I can totally relate... The best thing that seems to help after meds dont help or anything else is playing some music, along with deep breathing and guided imagery. Basically just trying to get my focus off of it
I can relate to you, paperdolly. I'm 24 too, and I had to drop out of college 3 years ago because I was in too much pain to function. I'm at home, living with my parents, my teenage sister, and my 90-year old Grammy (who is often more active than I am). I guess that in order for me me to have a fulfilling life, it's all about the baby steps. I make little goals, even if it's something as simple as reading a page from a self-help book once a day, or walking a few laps around the pool. Some days I am lucky to feel well enough to do a lot more than this, and I try to treasure those days and any relief of pain that I can find. I practice meditating. I recall happy memories from when I was a kid. I try so hard to focus on the ways I can help others, and I try to think of creative ways to do this even with my limits. Basically, I find ways to progress, even if that progression is about as fast as a baby snail. And one of the most important ways I help myself: I allow myself to dream, even when they seem impossible. I talk through my pain and sadness with the people I trust, especially my mom. One of my all-time fave books is Jonathan Livingston Seagull, and (surprise, surprise) it's all about progression and moving forward. Don't compare yourself to the people around you, who probably have very different lives and struggles than you do. If you have to compare yourself to anyone, compare to the you of yesterday. Anyway, those are just a few of the thoughts I had when I read your post, and I hope I didn't sound like a preacher! I hope you can find your own path to choosing happiness, no matter how much pain you are in, or how exhausted you feel. My heart reaches out to yours. ❤️
Skeddadler thank you! I'm in a lot of pain today and that's helped i just miss what I could do before this all happend. I miss being able to just go for a walk I can't even walk up the stairs. But I have my husband who has been my hero through all of this, he also puts up with my moaning and crying. But people who don't understand what the pain we go through everyday is like make me frustrated oh can't you just walk it off oh I wish I could. Any who I'm just in a bad mood lol.

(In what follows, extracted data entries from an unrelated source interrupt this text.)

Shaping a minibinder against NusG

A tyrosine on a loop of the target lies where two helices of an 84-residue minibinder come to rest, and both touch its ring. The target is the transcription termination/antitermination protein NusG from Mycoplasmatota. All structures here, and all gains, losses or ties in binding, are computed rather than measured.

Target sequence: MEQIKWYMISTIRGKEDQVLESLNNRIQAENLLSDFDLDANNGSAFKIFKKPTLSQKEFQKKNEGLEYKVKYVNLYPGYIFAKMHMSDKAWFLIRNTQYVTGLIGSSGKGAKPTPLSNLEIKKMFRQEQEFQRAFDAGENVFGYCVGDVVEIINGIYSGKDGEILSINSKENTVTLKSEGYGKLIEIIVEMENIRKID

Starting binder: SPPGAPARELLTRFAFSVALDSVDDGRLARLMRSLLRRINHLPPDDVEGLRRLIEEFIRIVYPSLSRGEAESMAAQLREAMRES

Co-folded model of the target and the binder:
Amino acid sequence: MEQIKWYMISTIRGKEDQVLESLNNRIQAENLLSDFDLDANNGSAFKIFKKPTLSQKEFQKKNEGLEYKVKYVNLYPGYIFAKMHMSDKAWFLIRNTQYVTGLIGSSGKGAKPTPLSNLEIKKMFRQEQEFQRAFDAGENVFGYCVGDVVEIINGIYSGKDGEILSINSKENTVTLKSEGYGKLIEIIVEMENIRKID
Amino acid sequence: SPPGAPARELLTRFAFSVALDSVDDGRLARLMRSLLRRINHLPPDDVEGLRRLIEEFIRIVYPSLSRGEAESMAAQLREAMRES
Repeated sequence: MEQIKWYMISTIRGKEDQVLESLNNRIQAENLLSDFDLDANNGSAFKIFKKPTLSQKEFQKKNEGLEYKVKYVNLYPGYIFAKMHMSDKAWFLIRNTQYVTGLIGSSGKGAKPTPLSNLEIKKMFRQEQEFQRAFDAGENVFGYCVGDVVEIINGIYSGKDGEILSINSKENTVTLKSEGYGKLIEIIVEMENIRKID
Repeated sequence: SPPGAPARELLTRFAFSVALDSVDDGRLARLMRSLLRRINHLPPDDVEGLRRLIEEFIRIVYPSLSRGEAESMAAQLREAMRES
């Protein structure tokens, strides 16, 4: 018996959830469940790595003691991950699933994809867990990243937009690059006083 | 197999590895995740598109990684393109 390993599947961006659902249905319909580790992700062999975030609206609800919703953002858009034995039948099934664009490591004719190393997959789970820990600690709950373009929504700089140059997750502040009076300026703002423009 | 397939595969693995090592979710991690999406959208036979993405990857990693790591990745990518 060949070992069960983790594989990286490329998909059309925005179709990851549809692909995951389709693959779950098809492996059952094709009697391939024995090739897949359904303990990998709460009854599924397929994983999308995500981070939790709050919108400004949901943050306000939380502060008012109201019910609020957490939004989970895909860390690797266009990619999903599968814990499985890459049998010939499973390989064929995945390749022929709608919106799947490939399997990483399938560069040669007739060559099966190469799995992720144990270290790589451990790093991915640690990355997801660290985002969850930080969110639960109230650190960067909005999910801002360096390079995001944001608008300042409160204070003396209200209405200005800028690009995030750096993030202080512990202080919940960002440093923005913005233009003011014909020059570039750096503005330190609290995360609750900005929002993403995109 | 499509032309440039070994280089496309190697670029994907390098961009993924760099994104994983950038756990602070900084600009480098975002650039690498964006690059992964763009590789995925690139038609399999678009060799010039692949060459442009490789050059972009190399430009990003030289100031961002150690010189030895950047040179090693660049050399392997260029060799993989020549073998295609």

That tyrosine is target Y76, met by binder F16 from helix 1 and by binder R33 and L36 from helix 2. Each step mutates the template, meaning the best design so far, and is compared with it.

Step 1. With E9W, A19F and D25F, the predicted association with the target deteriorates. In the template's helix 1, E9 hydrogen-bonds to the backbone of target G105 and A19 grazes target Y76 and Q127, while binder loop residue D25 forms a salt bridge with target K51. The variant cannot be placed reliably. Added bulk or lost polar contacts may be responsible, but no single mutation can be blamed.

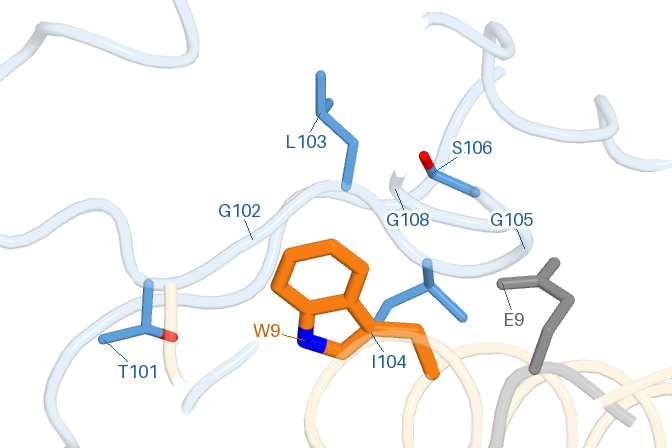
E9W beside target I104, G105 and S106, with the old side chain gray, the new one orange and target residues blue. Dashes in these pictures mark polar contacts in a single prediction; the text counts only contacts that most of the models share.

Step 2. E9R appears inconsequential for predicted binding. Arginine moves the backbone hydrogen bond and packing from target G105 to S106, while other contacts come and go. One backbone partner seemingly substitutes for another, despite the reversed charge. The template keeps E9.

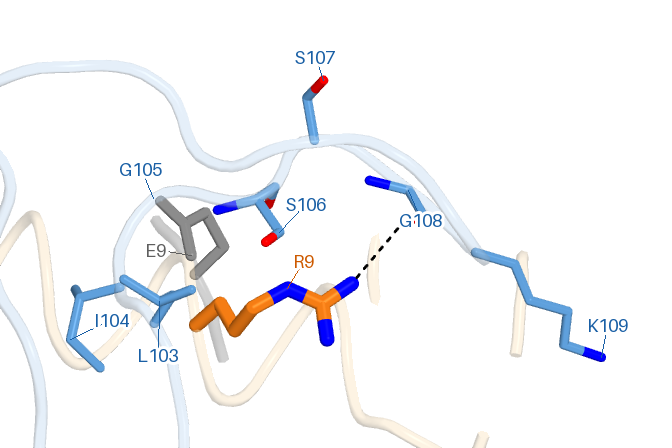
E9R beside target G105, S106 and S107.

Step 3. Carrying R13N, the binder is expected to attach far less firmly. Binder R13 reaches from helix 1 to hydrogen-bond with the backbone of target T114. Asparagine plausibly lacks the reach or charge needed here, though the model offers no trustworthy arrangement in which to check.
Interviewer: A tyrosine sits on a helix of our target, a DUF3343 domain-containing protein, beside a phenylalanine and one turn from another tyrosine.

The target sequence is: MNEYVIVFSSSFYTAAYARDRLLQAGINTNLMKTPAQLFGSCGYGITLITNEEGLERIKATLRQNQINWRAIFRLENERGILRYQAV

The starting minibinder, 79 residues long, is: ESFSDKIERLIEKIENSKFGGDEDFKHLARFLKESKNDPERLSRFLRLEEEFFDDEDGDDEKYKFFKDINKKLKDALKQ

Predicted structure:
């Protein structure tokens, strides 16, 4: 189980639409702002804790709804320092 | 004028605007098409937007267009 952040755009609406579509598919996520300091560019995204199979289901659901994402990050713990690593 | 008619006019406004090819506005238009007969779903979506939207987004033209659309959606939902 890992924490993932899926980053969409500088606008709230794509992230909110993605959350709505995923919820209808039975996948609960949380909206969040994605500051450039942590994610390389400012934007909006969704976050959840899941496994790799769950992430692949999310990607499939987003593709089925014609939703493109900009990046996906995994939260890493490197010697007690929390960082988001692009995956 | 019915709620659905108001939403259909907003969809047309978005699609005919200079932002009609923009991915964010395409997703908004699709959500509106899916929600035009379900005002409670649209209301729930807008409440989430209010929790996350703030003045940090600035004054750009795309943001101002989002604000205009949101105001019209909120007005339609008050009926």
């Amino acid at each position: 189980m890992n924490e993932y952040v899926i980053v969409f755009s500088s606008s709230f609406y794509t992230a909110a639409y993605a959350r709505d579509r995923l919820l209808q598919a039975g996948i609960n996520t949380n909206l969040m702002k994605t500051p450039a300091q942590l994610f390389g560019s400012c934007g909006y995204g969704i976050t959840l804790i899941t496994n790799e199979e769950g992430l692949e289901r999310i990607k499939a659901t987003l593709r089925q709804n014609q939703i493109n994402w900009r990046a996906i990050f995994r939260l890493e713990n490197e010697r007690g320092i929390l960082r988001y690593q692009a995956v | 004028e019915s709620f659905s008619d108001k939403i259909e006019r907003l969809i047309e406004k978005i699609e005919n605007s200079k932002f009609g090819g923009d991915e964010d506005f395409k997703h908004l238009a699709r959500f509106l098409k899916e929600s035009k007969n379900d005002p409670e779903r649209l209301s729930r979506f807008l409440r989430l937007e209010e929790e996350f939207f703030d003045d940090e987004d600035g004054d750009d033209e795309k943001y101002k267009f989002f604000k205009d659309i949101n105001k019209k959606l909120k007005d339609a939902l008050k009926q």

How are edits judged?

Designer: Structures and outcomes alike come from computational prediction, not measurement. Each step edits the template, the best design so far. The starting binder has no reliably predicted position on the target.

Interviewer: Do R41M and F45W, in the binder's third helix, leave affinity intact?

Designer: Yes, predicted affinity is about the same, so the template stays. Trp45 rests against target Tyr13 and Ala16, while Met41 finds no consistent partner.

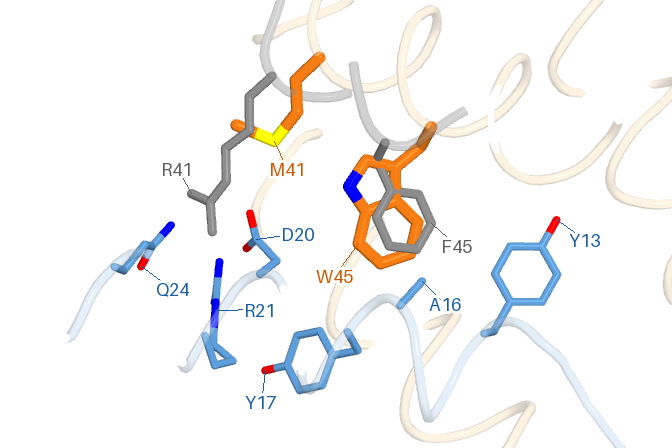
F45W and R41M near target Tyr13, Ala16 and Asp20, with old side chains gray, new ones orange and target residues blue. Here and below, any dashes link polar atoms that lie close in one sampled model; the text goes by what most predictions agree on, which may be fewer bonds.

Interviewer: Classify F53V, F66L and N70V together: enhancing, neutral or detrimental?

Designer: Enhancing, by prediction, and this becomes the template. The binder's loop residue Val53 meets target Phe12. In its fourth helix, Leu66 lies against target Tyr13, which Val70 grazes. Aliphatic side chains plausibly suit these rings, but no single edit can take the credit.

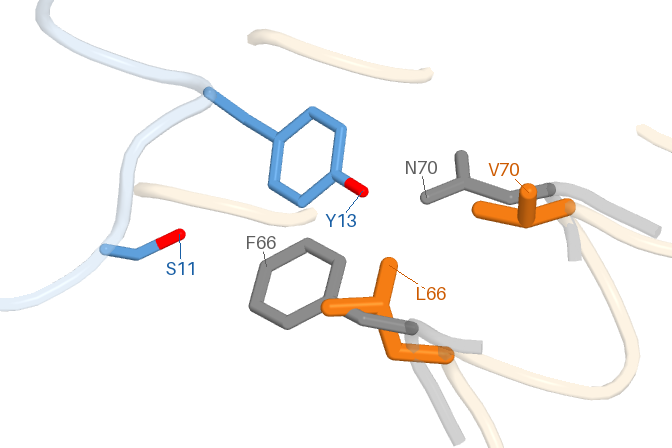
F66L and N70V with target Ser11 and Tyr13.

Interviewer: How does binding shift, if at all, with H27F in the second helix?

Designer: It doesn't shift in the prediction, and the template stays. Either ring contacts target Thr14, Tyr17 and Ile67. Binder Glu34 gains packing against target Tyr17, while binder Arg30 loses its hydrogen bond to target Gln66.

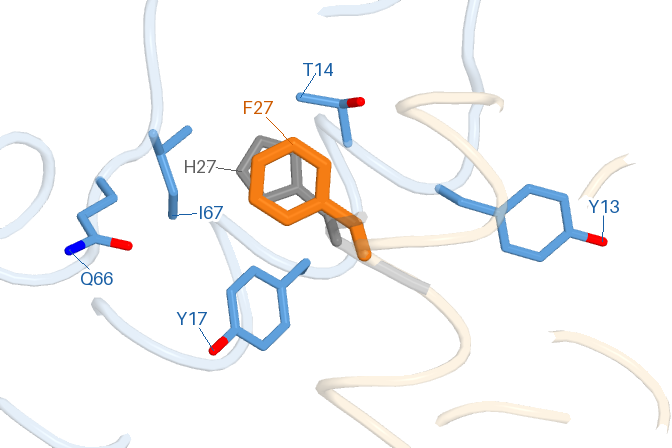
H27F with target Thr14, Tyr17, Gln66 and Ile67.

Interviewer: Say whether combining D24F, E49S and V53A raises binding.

Boy, I can TOTALLY relate to what you say, paperdolly. I am 53 and I think about this all the time. I am so disabled by my pain now that I can't imagine what 70 will be like! I have to say, however, that I'm really impressed with skeddadler's comments to you at just 24 herself! Quite astounding and positive words for someone who had to leave college due to pain! I have terrible sciatica pain as well that has disabled me. I can deal with the back pain, it's the leg and ankle pain that does me in! I just found thirds app and have already read 3 postings of yours that echoed my own feelings tremendously! I look forward to looking for you in the future.